My Latest: Sticky Regulations (A Benefit of Ossification?)

I’m pleased to announce that my latest article, Sticky Regulations, has been posted to SSRN. It will be published next year in The University of Chicago Law Review. If you are interested, I’m going to present it on April 21st at the Rethinking Due Process Public Policy Conference hosted by the Center for the Study of the Administrative State. This is still a very (very) early draft; I appreciate thoughts.

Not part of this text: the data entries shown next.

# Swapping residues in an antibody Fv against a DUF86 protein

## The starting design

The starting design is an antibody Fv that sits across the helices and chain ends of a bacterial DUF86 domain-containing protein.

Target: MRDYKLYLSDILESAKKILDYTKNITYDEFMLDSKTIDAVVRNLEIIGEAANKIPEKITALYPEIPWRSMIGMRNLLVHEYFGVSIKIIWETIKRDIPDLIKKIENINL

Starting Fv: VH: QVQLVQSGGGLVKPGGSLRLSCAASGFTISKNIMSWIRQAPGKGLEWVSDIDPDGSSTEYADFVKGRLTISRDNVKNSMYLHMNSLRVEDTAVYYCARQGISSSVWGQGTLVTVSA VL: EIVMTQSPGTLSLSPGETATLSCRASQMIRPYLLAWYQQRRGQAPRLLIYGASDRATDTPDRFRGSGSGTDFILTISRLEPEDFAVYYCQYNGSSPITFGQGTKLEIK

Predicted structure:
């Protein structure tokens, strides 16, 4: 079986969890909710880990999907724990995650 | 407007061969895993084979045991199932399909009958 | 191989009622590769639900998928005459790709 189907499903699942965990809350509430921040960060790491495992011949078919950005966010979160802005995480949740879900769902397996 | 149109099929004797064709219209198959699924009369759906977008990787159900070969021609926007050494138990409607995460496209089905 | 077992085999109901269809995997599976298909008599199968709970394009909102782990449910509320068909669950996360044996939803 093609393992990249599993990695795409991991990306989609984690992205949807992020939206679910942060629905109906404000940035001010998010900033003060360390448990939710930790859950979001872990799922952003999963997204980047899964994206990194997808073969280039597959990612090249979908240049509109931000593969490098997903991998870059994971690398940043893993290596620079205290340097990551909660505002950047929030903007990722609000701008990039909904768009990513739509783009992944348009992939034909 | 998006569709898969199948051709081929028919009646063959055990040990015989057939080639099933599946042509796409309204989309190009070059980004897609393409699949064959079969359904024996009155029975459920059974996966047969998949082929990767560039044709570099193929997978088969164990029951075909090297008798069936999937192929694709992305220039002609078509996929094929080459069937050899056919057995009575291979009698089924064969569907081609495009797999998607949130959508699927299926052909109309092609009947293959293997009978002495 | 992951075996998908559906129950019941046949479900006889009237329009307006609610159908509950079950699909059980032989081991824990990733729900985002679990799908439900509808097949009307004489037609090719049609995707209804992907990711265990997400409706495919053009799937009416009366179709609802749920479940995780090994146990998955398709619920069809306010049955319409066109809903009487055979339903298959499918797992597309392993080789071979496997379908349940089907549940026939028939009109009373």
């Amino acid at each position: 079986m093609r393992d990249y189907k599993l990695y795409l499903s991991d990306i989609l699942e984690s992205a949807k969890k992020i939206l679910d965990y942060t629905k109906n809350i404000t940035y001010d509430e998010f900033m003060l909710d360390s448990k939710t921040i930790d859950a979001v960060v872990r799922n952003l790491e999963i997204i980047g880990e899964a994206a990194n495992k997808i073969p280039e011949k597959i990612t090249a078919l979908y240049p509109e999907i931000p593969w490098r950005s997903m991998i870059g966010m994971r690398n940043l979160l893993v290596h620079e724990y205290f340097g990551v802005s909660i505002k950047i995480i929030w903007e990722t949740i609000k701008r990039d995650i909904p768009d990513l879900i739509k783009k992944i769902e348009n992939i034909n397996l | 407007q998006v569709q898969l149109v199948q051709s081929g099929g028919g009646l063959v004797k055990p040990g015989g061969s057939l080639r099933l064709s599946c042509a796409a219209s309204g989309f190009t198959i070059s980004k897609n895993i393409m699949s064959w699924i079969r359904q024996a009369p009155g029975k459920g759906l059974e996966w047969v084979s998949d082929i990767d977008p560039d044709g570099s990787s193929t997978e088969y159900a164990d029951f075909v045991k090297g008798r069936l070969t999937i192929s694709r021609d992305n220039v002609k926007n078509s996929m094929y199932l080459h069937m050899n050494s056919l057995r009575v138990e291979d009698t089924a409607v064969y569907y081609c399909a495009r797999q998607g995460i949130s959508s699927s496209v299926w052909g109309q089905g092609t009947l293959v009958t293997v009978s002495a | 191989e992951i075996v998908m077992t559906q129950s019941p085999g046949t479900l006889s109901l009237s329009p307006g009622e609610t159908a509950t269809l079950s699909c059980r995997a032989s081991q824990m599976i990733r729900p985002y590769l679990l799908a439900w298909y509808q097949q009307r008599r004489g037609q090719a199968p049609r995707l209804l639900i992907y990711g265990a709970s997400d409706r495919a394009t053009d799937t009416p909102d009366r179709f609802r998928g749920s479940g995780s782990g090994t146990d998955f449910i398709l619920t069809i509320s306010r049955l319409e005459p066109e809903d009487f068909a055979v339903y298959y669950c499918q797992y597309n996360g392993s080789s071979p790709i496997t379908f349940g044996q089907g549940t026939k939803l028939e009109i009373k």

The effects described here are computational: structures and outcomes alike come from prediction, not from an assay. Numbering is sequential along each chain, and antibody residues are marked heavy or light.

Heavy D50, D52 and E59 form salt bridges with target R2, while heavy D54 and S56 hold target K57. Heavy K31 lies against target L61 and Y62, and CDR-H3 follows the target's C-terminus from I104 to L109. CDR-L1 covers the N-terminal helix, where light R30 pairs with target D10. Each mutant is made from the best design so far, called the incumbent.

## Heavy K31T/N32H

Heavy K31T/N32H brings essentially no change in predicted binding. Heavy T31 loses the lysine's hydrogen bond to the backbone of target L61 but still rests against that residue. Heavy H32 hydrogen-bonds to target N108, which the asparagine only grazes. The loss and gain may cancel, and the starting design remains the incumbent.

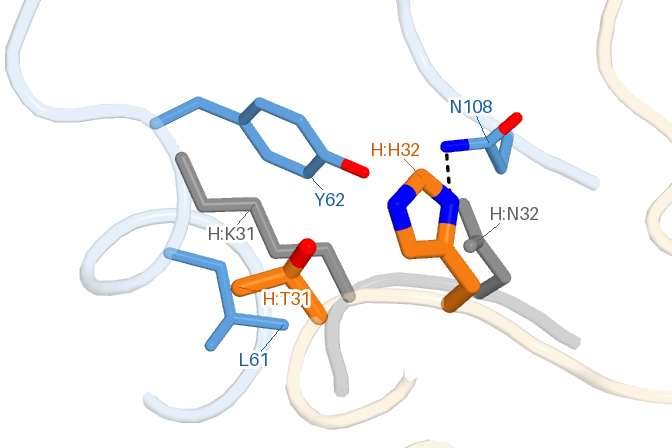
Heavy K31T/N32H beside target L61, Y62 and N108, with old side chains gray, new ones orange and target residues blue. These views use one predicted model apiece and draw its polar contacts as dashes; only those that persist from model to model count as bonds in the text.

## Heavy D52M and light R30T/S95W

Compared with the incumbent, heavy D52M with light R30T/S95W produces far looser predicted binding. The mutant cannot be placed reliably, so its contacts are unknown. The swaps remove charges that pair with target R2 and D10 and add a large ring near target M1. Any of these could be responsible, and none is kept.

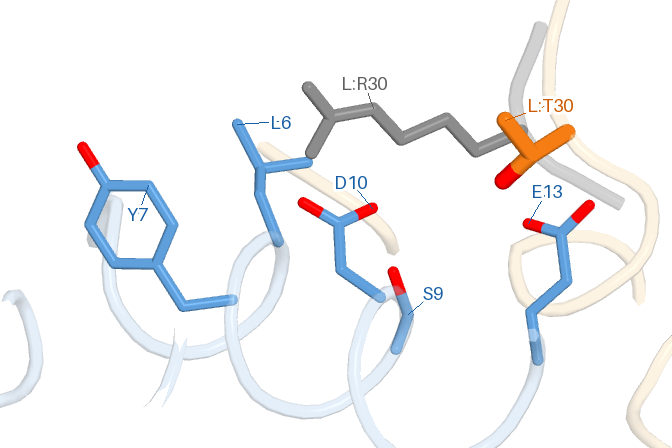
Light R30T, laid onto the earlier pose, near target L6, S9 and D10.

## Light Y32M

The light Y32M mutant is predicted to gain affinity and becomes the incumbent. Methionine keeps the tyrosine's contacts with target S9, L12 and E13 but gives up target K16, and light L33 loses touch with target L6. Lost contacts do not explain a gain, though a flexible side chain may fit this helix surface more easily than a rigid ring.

Scholars regularly bemoan the “ossification” of notice-and-comment rulemaking. Many fret that despite their benefits, regulatory procedures may harm the public by delaying change. To this I say: Not so fast! Ossification may have an upside: the ability for agencies to create what I dub “sticky regulations.” A sticky regulation is a rule that cannot be undone or amended quickly. Stickiness can be valuable to agencies pursuing long-term policy goals. If regulated parties, for instance, know that agency-created incentives cannot be changed at the snap of a finger, they are much more likely to invest in innovations that the agency seeks to encourage. Agencies, in other words, need a credible commitment mechanism to induce cooperation — some mechanism to reassure regulated parties that the scheme will be stable. Why can’t ossification act as that commitment mechanism? Hence, the notion that procedural safeguards (which I generally favor) impose too many costs on agencies may be too simplistic. Those very procedures, after all, sometimes may help — not hurt — agencies and the public.

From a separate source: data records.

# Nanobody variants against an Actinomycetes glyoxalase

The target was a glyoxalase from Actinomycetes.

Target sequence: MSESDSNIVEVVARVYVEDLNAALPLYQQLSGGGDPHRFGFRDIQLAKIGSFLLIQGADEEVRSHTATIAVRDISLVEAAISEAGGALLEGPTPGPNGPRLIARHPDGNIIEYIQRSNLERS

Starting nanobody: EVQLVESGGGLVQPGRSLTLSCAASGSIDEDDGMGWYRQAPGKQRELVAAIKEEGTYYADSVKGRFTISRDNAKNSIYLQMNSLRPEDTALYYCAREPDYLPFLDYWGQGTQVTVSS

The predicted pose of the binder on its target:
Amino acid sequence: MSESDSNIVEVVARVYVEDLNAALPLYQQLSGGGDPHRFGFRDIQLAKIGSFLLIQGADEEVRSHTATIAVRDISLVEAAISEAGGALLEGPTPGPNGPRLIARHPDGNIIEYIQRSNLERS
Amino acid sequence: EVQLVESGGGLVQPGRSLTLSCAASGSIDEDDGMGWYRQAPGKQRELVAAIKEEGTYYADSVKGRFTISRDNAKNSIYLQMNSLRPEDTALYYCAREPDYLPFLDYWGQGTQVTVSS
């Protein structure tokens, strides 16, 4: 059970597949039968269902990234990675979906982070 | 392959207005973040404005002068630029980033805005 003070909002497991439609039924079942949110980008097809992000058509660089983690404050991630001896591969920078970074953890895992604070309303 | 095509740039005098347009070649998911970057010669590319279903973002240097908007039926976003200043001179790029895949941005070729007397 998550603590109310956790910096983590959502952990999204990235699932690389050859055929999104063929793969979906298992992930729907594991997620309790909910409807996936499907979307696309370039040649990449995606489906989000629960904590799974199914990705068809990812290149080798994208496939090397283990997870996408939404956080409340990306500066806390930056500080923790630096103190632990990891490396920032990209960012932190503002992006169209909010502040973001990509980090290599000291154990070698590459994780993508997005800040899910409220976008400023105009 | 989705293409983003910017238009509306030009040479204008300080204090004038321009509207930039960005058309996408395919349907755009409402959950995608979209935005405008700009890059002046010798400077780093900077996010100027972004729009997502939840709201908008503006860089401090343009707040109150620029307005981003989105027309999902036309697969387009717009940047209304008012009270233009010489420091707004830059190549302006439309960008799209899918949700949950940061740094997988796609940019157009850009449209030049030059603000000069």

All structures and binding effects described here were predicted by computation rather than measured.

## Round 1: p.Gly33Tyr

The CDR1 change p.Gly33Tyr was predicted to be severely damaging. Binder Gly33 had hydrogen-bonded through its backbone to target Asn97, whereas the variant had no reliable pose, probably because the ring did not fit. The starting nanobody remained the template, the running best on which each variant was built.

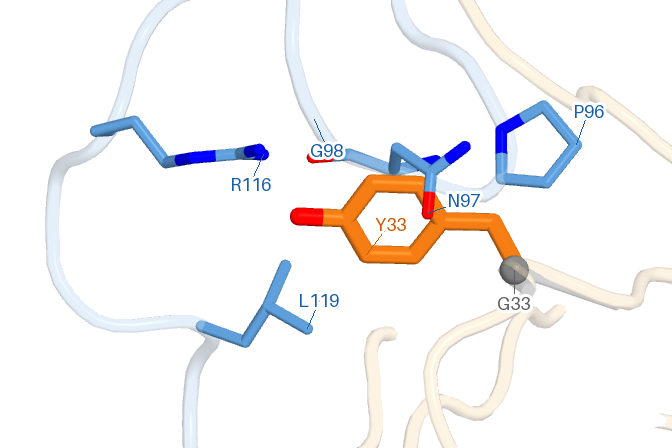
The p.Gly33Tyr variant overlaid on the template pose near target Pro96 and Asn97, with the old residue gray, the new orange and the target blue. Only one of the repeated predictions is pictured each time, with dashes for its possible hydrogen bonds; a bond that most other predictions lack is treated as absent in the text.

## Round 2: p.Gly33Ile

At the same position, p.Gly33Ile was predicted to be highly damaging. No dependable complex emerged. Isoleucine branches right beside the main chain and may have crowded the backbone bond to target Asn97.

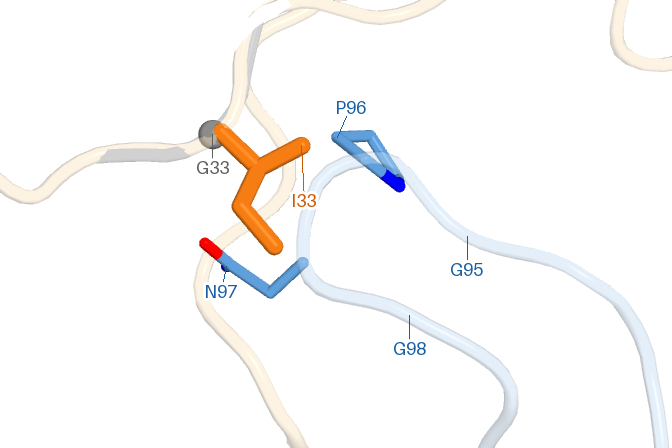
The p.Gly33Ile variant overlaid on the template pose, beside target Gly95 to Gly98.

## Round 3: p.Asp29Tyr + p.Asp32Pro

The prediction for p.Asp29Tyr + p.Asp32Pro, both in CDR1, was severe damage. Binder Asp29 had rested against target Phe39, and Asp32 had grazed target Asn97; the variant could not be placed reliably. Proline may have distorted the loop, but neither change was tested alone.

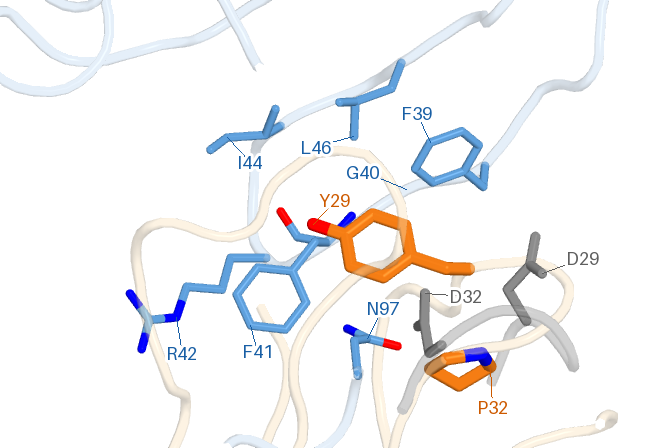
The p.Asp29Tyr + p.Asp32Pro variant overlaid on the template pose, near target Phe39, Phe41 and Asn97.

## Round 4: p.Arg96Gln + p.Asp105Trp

Here is the abstract, which I think sums up the project pretty well:

Administrative law is often said to present a dilemma. On one hand, all three branches of the federal government have crafted procedures to facilitate public participation in the regulatory process and to ensure that the benefits of regulations outweigh their costs. But on the other hand, such procedures have a price — they delay administrative action and sometimes thwart it altogether. In fact, marching under the banner of “ossification,” an entire literature has formed around the idea that there are too many procedures and that administrative law should be transformed to speed up the regulatory process.

Ossification, however, has an overlooked, pro-regulatory benefit: It allows agencies to promulgate “Sticky Regulations,” i.e., rules that cannot be changed quickly. And sticky regulations can be quite valuable, especially when one recalls that agencies seek not only to regulate things as they now exist but also to encourage the emergence of a future that does not yet exist. Regulators are often hard pressed to achieve long-term policy goals absent private investment in innovation — and private investment is enhanced by regulatory stability. Agencies thus can be benefited by their ability to reassure private parties that the regulatory landscape will not be upended before long-term investments can be recouped. Hence the counterintuitive upside of ossification: The very fact that regulatory change is hard creates the stickiness that helps agencies regulate into the future. This is not to say that ossification is always a boon for agencies or that all procedures are cost-justified. It is to say, however, that once the value of sticky regulations is accounted for, the widely held belief that a dilemma exists between robust procedures and agency flexibility must be rejected as too simplistic.

Like I said, this is still an early draft and I’m sure I will update it. As always, I welcome comments.